Paula Aamli, London, UK
Golden Shovel, after Robert Lopez and Jeff Marx
My initial excitement at working there is
gone, obliterated by compromises. A
harsh critic of my life might define
this discomfort as envy, a failure to finesse
my way past the point that delineates
deciders from decided-abouts. Between
these two realms is a vast chasm and I agree,
younger me longed to live in clover
with the higher-ups. Now I understand,
even my own middling life looks like a
fantasy. Random chance was my friend.
Today, in mid-life, in central London, I stand
staring at the plants in our garden. There's
a foxglove exploding with purple bells, so alive.

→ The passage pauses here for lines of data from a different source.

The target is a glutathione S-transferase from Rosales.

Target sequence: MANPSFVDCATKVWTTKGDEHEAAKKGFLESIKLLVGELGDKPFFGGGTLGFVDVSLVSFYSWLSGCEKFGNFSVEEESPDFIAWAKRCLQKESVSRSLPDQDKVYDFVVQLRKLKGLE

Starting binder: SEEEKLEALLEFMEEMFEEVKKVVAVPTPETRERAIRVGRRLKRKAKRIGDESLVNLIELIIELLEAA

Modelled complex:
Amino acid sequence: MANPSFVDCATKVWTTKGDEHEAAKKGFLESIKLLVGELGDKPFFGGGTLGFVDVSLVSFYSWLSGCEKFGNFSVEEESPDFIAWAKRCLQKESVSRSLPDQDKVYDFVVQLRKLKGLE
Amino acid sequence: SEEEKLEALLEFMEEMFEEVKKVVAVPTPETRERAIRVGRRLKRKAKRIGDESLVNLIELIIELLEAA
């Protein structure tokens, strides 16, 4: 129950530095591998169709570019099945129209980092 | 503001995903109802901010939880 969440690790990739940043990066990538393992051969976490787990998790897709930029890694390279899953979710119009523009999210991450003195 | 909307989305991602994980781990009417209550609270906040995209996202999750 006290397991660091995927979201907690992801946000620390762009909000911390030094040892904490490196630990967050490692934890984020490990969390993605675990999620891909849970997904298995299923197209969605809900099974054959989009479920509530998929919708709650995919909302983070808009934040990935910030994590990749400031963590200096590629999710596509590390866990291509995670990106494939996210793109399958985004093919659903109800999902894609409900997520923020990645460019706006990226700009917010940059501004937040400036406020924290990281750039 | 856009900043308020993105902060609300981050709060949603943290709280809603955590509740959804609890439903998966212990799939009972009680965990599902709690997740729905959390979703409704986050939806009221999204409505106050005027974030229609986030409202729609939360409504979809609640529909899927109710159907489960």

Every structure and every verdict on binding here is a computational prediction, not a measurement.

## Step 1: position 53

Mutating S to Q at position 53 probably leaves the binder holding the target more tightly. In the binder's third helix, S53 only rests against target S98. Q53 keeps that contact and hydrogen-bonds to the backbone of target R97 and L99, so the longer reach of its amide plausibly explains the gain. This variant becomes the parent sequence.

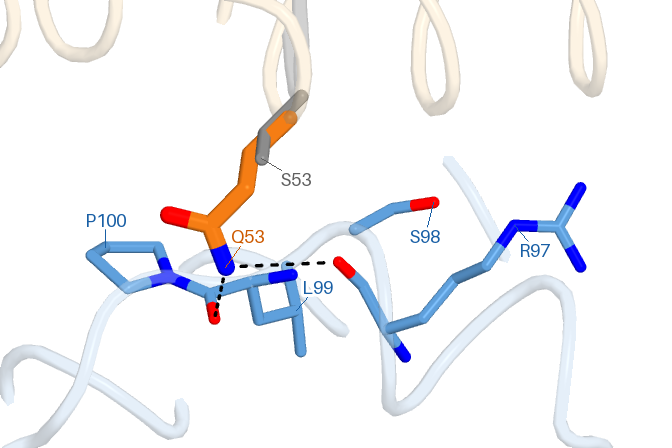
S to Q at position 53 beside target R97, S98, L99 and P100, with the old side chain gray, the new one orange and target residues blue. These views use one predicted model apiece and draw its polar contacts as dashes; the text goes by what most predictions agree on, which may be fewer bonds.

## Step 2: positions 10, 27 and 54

All week I have watched it unfurl its finery,
slowly stretching from the leafiness
of its broad base, up towards the blue line
of the sky. In the brief beat between
glory and decay is this plant's reality.
Its whole point of being is to be, and
this is what I envy. Whilst I pretend
to be at peace, I have lost faith in the grand
unfurling of purpose through history. Youth
wants so much, strives so much and never
believes in age, death or failing. You know
that's how youth is supposed to be, still
certain of a place in the unfolding story.
Youth's future is a promise we should not breach
but our youth see an end approaching. They
know we will have to teach ourselves to stop
choking the ocean and uprooting the trees. If
the old story of repentance was ever true, it
is surely true today. Is there a way to wash
our carbon sins away? That would be worth
the cost of conversion. Can we change the
course we have been setting? An up-hill
path, steepening the more we resist the climb.
I am encouraged by the rising clamour. There's
“boardroom chit-chat” about nature, perhaps a
sign of hope, whatever the motivation. Fine
if capitalism “saves the planet”, if we confine
the level of pay-off flowing to the rich? Holiness
has always been a negotiation between
need and expectation. And still the foxglove
continues to unfurl, to make its brief stand,
stretching vainly to connect earth and sky. A
yearly ritual in which Nature happily wastes
energy from the sun on this brief burst of
life-becoming-compost. And tell me, at your
own end, will you account so well for your time?
Dr Paula Aamli is a Humanities graduate with a Masters in Sustainability and a Doctorate in Organisational Change. Paula is originally from Wales, then Manchester, now living in London, UK. Paula's doctoral thesis, “Working through climate grief: A first-person poetic inquiry”, explores individual and institutional responses to the emerging climate crisis, using arts-based research and poetry. Paula has had poems published, or accepted for publication, in Allegro Poetry Magazine, Dissonance Magazine, Paddler Press, Shot Glass (a poetry journal of short verse), and Wingless Dreamer.